Records from a dataset:
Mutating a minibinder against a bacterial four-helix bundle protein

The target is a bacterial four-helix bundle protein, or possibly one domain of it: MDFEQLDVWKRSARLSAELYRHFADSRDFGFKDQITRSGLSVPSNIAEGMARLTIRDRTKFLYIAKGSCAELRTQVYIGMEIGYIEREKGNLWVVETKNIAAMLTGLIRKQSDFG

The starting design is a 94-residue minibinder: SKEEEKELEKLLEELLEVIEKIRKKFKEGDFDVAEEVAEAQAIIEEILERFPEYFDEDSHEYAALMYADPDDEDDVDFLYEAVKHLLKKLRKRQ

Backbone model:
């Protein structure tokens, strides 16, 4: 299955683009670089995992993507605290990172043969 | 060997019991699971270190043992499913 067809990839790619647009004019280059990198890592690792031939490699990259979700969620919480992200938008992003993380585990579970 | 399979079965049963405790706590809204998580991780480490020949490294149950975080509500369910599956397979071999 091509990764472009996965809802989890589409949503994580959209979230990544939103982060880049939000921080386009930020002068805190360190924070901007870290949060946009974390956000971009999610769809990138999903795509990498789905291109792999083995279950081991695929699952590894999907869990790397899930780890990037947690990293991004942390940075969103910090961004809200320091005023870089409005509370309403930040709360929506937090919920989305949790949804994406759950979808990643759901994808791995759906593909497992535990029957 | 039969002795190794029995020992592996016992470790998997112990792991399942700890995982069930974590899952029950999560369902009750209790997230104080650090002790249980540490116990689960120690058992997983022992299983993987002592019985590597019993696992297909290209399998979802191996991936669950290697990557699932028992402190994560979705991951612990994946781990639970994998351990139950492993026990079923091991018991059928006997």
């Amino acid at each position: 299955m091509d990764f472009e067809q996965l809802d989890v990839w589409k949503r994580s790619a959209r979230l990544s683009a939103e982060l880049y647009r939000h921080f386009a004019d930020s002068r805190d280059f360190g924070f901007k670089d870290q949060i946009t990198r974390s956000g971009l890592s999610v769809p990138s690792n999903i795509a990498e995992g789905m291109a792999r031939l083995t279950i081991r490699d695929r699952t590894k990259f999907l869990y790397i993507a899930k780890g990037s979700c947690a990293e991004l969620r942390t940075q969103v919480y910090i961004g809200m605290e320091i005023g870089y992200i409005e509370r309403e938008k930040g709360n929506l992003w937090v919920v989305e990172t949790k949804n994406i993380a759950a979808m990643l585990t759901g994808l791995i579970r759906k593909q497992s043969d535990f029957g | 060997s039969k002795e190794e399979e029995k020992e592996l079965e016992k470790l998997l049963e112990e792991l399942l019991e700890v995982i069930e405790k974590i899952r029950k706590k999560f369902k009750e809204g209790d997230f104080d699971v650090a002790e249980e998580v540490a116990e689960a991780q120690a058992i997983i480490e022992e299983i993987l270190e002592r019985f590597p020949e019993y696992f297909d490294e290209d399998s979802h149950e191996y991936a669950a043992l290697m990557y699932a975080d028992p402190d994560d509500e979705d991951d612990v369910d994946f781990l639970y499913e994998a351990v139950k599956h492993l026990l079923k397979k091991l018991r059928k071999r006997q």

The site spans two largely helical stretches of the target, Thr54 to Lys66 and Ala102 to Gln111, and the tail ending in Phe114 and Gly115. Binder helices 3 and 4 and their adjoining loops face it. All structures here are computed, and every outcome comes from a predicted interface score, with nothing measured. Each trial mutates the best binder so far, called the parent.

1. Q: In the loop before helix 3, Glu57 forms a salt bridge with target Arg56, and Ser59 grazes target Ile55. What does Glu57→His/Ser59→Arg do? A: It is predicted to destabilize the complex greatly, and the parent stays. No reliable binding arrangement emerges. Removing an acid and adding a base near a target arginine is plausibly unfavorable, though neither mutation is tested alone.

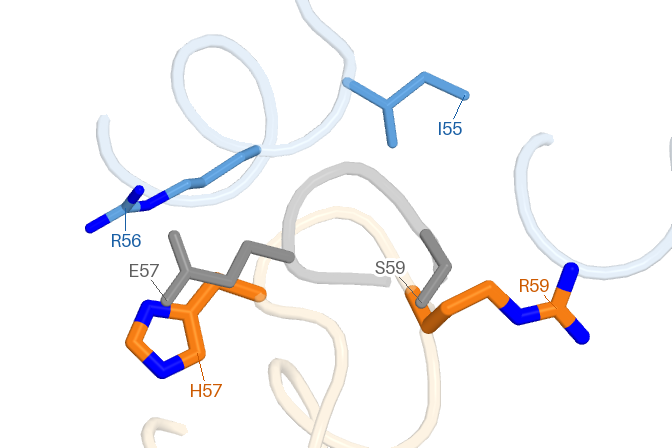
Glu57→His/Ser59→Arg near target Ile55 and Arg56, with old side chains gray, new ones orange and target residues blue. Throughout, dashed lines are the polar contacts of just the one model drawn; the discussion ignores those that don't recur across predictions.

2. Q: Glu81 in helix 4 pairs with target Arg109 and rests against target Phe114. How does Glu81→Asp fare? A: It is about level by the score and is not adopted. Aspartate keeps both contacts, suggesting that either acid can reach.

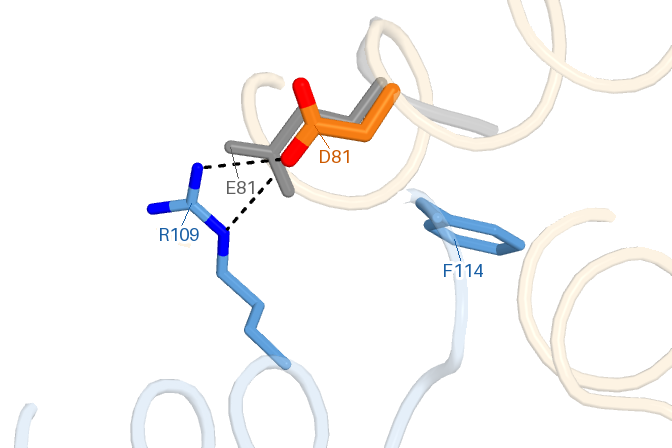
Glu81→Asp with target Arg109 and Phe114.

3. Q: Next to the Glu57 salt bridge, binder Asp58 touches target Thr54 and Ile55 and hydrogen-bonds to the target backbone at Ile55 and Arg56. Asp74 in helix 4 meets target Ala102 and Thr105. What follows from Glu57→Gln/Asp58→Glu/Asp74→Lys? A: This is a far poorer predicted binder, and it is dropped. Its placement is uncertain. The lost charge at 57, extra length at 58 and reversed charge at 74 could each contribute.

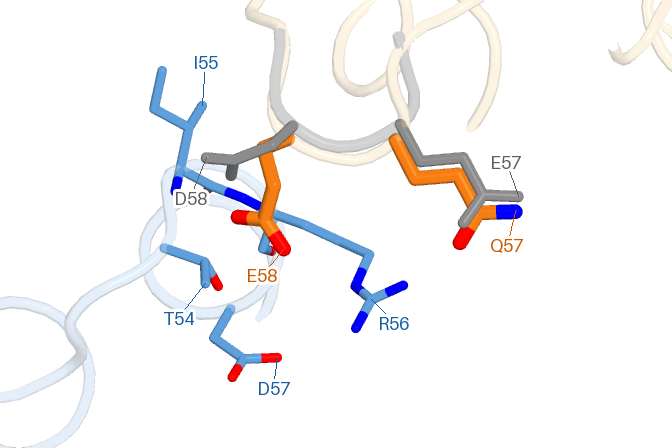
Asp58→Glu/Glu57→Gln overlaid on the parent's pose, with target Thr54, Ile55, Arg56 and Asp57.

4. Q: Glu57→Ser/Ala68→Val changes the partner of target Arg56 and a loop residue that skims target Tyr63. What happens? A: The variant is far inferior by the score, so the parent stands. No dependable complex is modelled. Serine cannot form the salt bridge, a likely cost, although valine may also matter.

## [Description of the task]
Go through the data and copy every line that includes "against".

## [Finished exercise]
Mutating a minibinder against a bacterial four-helix bundle protein
2. Q: Glu81 in helix 4 pairs with target Arg109 and rests against target Phe114. How does Glu81→Asp fare? A: It is about level by the score and is not adopted. Aspartate keeps both contacts, suggesting that either acid can reach.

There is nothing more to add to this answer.